I thought it's equivalent to the bss toolbox, http://bass-db.gforge.inria.fr/bss_eval/, but with Python. Am I wrong??

yes, it is a reimplementation of these tools. So do you get different result with mir_eval than with matlab? If not, I guess your problem is related to the usage of bss_eval for your application.

faroit avatar Oct 18 '17 22:10 faroit

I haven't tried the matlab version, but I did download it. For that Matlab function, it takes more parameters than the counterpart here. From the handbook, it takes 3 or 4 parameters. [SDR, SIR, SNR, SAR] = bss crit(s target, e interf, (e noise), e artif)

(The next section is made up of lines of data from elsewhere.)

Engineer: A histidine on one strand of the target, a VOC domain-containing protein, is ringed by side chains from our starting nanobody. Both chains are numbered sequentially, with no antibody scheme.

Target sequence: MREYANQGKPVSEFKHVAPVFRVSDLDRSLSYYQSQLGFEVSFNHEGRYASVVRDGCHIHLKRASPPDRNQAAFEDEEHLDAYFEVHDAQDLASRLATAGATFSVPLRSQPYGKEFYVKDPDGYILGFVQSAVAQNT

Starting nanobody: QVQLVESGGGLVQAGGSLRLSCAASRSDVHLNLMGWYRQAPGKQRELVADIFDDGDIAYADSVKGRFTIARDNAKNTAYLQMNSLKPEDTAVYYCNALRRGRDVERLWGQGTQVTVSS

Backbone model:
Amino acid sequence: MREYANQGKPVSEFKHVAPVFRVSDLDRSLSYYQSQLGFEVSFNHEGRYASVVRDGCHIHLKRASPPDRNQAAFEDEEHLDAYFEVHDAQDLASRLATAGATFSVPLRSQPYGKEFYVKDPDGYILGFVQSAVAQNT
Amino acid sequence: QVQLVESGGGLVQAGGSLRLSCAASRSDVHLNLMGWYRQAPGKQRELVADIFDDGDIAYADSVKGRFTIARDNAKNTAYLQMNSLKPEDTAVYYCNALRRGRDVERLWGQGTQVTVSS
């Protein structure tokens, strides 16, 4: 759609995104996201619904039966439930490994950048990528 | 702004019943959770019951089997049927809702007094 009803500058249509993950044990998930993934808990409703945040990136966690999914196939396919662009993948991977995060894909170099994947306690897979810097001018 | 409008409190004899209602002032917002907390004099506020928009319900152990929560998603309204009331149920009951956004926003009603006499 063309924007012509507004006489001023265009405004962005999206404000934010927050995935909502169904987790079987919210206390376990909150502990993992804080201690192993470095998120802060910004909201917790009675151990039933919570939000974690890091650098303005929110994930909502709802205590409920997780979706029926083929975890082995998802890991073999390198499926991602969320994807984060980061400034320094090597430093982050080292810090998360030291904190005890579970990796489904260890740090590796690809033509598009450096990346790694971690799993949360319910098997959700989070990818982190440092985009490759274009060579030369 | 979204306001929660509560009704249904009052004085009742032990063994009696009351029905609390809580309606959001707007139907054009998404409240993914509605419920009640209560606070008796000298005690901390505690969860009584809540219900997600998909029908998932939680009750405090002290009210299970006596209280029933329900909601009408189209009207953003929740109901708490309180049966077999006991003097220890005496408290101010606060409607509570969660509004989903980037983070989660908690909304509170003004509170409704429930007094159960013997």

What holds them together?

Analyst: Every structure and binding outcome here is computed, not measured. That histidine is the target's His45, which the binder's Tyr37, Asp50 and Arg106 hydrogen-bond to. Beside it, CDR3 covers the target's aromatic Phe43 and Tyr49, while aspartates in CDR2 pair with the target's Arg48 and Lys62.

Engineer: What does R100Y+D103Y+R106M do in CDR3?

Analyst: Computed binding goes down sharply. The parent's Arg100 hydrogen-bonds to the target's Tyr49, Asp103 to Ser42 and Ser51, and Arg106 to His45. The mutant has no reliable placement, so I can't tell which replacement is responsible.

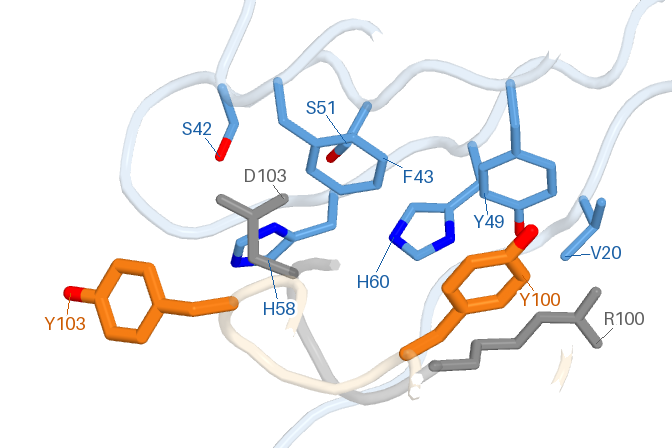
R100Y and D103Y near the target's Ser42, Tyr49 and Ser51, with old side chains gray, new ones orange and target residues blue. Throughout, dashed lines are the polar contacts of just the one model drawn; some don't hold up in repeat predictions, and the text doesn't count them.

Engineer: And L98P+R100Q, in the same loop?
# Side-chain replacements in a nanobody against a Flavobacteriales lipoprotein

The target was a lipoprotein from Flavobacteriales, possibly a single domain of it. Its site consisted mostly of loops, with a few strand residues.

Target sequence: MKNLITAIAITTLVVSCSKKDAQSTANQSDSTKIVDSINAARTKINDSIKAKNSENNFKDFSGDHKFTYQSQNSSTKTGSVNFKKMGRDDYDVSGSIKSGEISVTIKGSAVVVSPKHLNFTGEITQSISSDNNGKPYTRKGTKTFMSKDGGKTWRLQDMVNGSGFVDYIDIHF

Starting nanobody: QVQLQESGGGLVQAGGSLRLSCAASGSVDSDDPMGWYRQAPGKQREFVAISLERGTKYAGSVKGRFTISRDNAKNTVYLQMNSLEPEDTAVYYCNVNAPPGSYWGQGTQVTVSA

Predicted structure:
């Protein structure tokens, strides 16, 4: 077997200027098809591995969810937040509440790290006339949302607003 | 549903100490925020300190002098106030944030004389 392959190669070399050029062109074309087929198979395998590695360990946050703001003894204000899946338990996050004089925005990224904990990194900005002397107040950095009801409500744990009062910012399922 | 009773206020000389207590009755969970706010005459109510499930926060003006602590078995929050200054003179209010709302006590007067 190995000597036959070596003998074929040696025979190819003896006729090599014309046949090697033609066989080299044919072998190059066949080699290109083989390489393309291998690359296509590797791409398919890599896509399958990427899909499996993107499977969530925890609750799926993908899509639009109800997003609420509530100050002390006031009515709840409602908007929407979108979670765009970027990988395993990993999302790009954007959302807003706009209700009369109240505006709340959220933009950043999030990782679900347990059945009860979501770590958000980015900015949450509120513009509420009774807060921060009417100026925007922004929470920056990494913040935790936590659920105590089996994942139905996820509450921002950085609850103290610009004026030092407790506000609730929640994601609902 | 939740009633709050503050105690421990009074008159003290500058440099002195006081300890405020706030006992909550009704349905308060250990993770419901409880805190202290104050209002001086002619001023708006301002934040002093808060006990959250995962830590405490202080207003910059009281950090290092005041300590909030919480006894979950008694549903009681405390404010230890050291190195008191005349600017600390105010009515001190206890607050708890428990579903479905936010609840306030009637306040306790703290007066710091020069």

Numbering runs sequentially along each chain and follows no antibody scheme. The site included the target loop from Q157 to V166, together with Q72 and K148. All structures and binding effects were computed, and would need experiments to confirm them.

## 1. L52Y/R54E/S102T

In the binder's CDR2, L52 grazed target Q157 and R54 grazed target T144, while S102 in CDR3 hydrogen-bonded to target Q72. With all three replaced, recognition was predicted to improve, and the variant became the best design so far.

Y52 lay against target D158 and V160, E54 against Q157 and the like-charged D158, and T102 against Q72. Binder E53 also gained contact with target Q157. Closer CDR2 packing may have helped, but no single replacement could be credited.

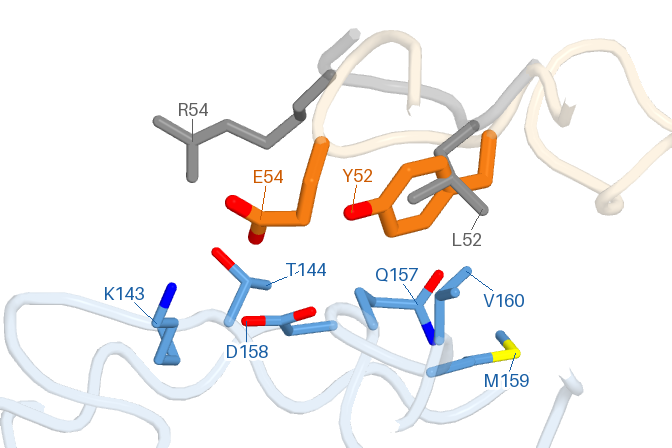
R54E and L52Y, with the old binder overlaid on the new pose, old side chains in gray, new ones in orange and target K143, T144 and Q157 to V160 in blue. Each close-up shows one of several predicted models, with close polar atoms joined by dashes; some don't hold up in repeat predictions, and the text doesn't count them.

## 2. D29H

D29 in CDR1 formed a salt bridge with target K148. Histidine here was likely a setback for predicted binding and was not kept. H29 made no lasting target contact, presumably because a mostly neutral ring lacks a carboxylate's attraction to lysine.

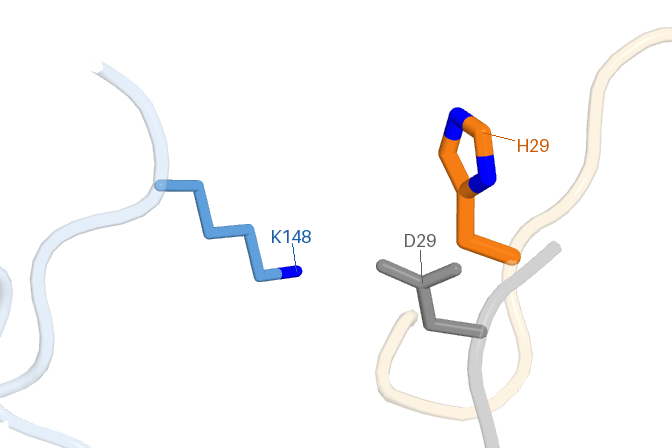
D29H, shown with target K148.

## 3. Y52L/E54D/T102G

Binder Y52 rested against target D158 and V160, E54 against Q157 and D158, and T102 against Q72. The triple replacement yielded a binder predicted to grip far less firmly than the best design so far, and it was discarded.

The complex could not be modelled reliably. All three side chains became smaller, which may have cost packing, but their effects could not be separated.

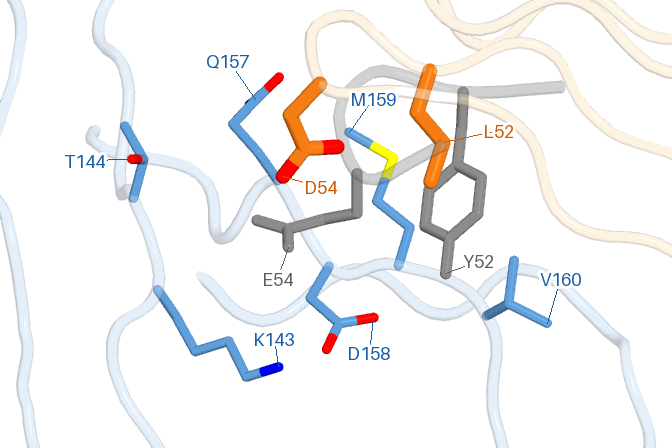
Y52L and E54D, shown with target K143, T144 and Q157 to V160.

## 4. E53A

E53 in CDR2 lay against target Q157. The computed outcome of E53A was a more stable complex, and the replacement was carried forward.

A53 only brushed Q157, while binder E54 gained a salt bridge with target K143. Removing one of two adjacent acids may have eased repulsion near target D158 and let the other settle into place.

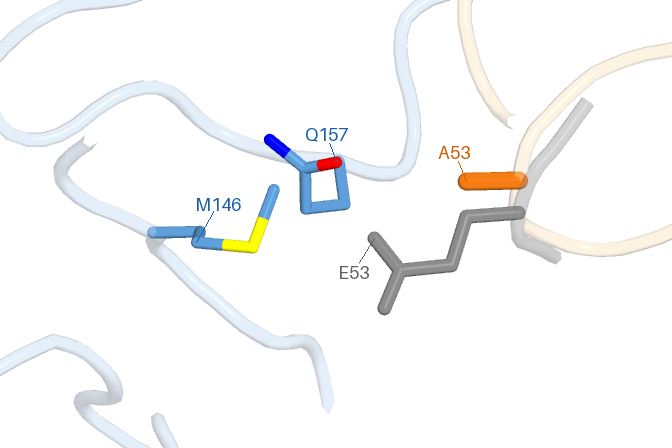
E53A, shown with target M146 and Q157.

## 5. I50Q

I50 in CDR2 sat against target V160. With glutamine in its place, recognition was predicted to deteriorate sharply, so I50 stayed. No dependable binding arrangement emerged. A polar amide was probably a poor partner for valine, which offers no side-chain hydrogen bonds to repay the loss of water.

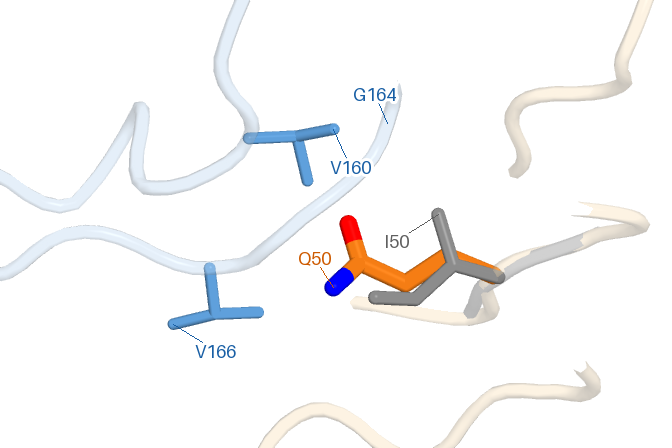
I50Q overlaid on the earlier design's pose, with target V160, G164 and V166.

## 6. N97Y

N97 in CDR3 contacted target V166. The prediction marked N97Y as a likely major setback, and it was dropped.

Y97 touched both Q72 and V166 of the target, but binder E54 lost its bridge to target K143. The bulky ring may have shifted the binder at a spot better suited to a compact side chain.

cocosci avatar Oct 18 '17 22:10 cocosci

In my case, say I have a clean file, "clean.wav"; noise, "noise.wav", (and the mixed.wav) and the denoised file, "denoised.wav". They are with the same length. How to use your function to get SDR, SAR, SIR then?

cocosci avatar Oct 18 '17 22:10 cocosci

From the handbook, it takes 3 or 4 parameters. [SDR, SIR, SNR, SAR] = bss crit(s target, e interf, (e noise), e artif)

you need to compare with [SDR,SIR,SAR,perm]=bss_eval_sources(se,s)

faroit avatar Oct 18 '17 22:10 faroit

In my case, say I have a clean file, "clean.wav"; noise, "noise.wav", (and the mixed.wav) and the denoised file, "denoised.wav". They are with the same length. How to use your function to get SDR, SAR, SIR then?

as mentioned here: you need 4 sources. The mixture is not needed because bss_eval is designed for linear mixtures only. In your example you only have 3 sources. To make it work you need to provided the estimated noise as well. If your algorithm doesn't provide it, you can use mix-denoised.

faroit avatar Oct 18 '17 23:10 faroit

Do we have the counterpart for bss_crit()? What's the difference between these two? bss_eval_sources() and bss_crit()?

And why you say that mir-eval is not perfect for denoising application? BSS toolbox is designed to evaluate source separation, right? Thanks.

cocosci avatar Oct 18 '17 23:10 cocosci

Do we have the counterpart for bss_crit()?

see https://github.com/craffel/mir_eval/blob/master/mir_eval/separation.py#L803

What's the difference between these two? bss_eval_sources() and bss_crit()?

Please read here

And why you say that mir-eval is not perfect for denoising application? BSS toolbox is designed to evaluate source separation, right?

sure you can use it, just make sure you provide all sources

faroit avatar Oct 18 '17 23:10 faroit

Thanks for your in-time and patient explanation!

cocosci avatar Oct 18 '17 23:10 cocosci

“If your algorithm doesn't provide it, you can use mix-denoised.” What do you mean by this? Can I just use mixed_data - predicted_source to get predicted_noise?